### Assignment
What lines below include the string "Amino"? Pick them out and copy them.

-*-

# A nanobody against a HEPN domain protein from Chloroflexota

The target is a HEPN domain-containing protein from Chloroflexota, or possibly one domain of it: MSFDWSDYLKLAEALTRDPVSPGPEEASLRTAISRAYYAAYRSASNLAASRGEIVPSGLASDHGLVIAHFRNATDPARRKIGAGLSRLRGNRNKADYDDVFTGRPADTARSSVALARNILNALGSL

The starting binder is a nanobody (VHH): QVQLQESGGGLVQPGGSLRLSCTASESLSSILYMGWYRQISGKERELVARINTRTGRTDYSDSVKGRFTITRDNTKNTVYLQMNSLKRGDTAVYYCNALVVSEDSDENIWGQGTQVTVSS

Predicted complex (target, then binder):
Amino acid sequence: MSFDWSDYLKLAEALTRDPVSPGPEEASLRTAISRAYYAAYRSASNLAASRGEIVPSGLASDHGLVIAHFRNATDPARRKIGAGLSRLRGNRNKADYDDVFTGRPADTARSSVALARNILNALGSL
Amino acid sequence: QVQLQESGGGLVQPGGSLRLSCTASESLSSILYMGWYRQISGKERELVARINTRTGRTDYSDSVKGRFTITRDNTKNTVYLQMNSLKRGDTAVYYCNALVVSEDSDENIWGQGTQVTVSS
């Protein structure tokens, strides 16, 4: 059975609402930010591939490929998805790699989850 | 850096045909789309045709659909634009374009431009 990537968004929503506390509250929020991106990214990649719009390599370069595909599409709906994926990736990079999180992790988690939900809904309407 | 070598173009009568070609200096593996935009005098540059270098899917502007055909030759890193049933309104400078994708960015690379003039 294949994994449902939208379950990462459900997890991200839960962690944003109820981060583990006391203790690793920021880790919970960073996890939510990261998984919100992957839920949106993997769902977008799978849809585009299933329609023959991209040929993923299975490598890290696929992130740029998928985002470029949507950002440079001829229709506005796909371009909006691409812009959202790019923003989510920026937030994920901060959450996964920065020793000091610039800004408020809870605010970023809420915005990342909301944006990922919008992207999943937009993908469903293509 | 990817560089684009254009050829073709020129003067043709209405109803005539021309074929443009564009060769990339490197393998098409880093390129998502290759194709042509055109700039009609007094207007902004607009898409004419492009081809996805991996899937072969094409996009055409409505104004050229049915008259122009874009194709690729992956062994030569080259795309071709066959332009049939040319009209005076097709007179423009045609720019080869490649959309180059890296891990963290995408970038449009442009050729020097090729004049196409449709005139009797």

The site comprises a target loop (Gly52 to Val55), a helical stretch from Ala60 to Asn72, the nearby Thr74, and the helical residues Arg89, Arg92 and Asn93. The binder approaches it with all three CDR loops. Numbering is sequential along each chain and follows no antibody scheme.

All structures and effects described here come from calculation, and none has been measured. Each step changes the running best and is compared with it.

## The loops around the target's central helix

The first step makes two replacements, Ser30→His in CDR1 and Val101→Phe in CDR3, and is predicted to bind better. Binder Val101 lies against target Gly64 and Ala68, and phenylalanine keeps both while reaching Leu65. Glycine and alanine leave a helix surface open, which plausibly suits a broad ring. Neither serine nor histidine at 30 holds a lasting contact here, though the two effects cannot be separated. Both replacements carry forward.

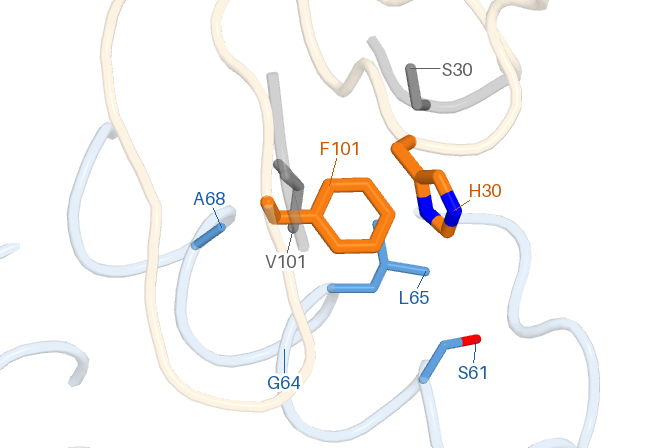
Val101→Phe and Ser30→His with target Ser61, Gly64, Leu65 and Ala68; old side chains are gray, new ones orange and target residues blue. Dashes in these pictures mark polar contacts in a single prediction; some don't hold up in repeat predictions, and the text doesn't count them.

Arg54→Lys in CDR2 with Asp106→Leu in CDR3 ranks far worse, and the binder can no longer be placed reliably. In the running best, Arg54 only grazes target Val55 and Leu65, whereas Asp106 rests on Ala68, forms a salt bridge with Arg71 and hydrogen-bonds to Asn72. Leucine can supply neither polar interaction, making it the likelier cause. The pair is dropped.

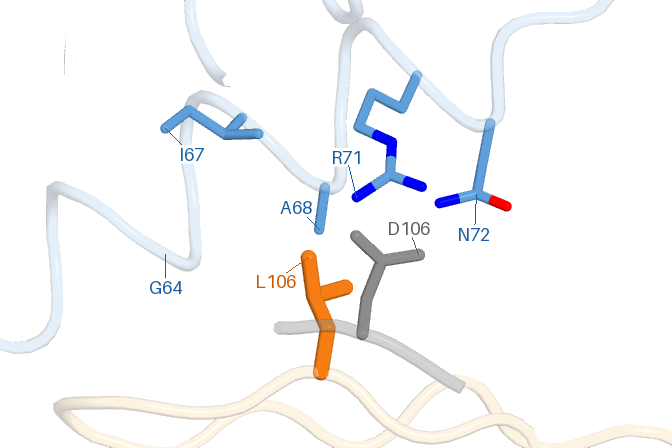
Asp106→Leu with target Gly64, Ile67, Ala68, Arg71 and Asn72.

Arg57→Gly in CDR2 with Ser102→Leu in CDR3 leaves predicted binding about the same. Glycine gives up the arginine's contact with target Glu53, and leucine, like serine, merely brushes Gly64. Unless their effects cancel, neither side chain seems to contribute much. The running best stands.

-*-

### Expected answer
Amino acid sequence: MSFDWSDYLKLAEALTRDPVSPGPEEASLRTAISRAYYAAYRSASNLAASRGEIVPSGLASDHGLVIAHFRNATDPARRKIGAGLSRLRGNRNKADYDDVFTGRPADTARSSVALARNILNALGSL
Amino acid sequence: QVQLQESGGGLVQPGGSLRLSCTASESLSSILYMGWYRQISGKERELVARINTRTGRTDYSDSVKGRFTITRDNTKNTVYLQMNSLKRGDTAVYYCNALVVSEDSDENIWGQGTQVTVSS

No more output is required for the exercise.